国語教室の教材として使えないかと思って読み始めたのですが、教材のことを忘れて、夢中になって読んでいます。
特にドラマチックなできごとが起こるわけでもなく、ストーリーらしいストーリーもないこの作品の魅力を説明するのは難しい。
ほのぼのとした、子供向けの絵本でありながら、わたしの心に響くものがあります。
『ふたりは きょうも』に入っている、「あした するよ」というお話。
がまくんが、部屋を散らかしたままにして寝ています。ぬぎっぱなしの服も、汚れた食器も、いすのほこりも、窓拭きも、植木の水やりも、「あした するよ」と言ってほったらかし。でも、明日しなければならないことを思うとゆううつです。
いま片付ければ明日しなくて済む、そう思ったがまくんは、ひとつづつ片付けていきます。すべて片付けたがまくんは、「あしたはね。ぼくは のんびり できるってわけさ。」と言って、ベッドに戻り、ふとんをかぶってねてしまいました。

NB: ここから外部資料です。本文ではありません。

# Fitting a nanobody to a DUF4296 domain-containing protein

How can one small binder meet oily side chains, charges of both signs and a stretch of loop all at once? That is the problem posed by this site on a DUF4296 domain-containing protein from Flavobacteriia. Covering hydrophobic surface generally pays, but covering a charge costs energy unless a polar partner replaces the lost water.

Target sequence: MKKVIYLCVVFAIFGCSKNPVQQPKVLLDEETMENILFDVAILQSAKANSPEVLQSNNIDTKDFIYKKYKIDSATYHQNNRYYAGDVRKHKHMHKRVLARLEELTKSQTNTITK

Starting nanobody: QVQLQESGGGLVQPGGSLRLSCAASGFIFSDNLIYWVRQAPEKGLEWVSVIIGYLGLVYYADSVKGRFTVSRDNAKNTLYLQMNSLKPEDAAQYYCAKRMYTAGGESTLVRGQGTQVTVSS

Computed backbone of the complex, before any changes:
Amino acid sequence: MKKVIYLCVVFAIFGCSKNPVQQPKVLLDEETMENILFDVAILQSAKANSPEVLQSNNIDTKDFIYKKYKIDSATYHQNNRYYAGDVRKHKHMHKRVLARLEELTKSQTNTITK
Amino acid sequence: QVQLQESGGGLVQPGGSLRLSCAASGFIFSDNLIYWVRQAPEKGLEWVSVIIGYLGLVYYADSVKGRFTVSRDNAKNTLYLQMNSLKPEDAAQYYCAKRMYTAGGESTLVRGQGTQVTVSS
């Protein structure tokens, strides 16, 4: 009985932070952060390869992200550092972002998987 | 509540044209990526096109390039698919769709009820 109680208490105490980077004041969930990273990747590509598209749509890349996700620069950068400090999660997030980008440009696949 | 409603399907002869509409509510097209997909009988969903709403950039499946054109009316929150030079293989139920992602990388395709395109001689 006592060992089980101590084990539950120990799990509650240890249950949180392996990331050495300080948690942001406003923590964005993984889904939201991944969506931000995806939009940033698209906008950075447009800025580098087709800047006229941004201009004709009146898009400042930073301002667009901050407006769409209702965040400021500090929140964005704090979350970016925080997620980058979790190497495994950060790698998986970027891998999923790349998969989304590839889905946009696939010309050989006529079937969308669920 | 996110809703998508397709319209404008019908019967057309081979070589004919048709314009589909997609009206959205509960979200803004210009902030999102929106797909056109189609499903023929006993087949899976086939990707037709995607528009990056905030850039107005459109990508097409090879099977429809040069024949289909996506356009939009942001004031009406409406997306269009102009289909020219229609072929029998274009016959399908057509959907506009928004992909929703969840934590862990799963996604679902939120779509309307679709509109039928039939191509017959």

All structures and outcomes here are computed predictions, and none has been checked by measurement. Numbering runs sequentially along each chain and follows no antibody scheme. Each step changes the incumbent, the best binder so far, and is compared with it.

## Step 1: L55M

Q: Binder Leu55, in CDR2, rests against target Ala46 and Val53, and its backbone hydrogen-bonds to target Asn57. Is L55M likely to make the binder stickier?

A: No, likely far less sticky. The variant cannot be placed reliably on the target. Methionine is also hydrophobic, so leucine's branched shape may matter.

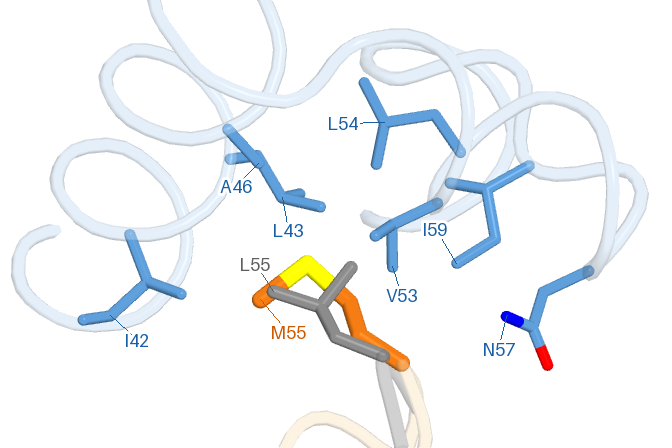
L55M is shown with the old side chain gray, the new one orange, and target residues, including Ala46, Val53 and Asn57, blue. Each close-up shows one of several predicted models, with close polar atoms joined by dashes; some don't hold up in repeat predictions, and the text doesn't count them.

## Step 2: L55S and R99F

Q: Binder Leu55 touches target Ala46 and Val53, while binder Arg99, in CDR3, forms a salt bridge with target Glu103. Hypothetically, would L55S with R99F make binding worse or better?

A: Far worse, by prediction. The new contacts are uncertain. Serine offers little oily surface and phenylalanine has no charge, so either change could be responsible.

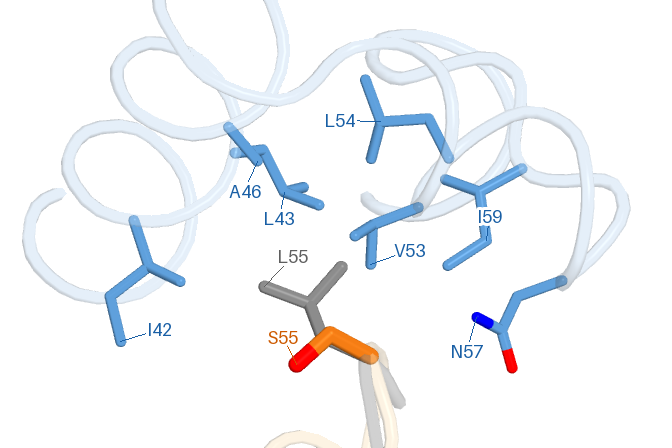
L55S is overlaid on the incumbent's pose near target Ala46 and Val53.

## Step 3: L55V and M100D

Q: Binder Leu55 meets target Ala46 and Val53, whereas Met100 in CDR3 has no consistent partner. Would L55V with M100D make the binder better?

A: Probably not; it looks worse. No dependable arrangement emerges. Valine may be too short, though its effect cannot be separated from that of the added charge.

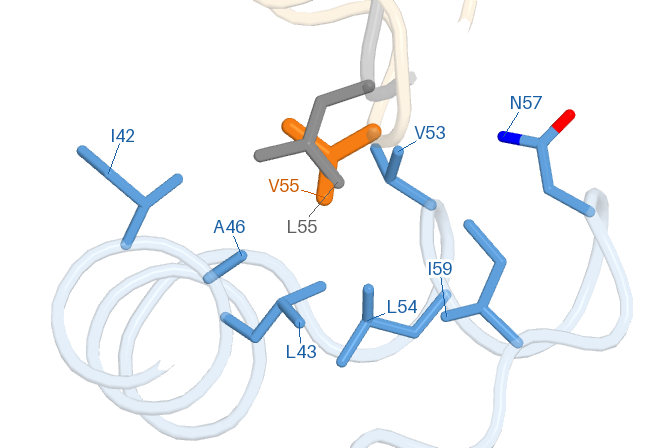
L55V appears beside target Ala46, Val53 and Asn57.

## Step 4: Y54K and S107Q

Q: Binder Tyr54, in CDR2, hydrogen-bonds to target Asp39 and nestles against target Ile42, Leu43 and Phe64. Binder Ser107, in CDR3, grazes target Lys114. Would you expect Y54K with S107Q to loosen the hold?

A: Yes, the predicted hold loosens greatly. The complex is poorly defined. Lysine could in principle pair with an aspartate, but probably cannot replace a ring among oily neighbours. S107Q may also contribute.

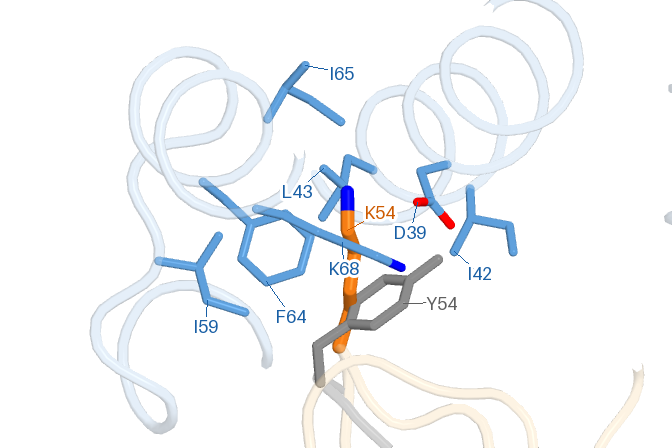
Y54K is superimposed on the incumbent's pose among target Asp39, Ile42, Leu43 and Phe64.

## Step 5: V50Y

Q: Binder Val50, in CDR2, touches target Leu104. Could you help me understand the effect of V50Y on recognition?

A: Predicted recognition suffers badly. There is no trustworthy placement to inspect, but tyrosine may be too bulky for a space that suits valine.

がまくんは、ぐうたらで、なまけもので、グズで、いじけていて、ダメダメなヤツです。
読んでいていつも、しっかりしろよ!、と思ってしまいます。
そして、実はこのがまくんは、わたし自身です。
がまくんも頑張って片付けたのだから、わたしも寝る前に教室の片付けと、明日の教材の準備をしておこうか。
しかし、今日は疲れたから、「あした するよ」と言ってもう寝ることにします。がまくんよりダメダメじゃないか!
「かえるくんとがまくん」が子どもに人気なわけがよくわかります。
がまくん、のびたくん、まる子ちゃん。グズグズでダメダメな人は、見ていてホッとする。グズグズでダメダメでも、何とかやっていける気がする。
みんながみんな、出木杉くんにはなれないよ。
あした するよ。たまには、きょう するよ。
そんながまくんを、責めもせず、導きもせず、助けもせず、見守る、かえるくんの存在も、うれしいよ。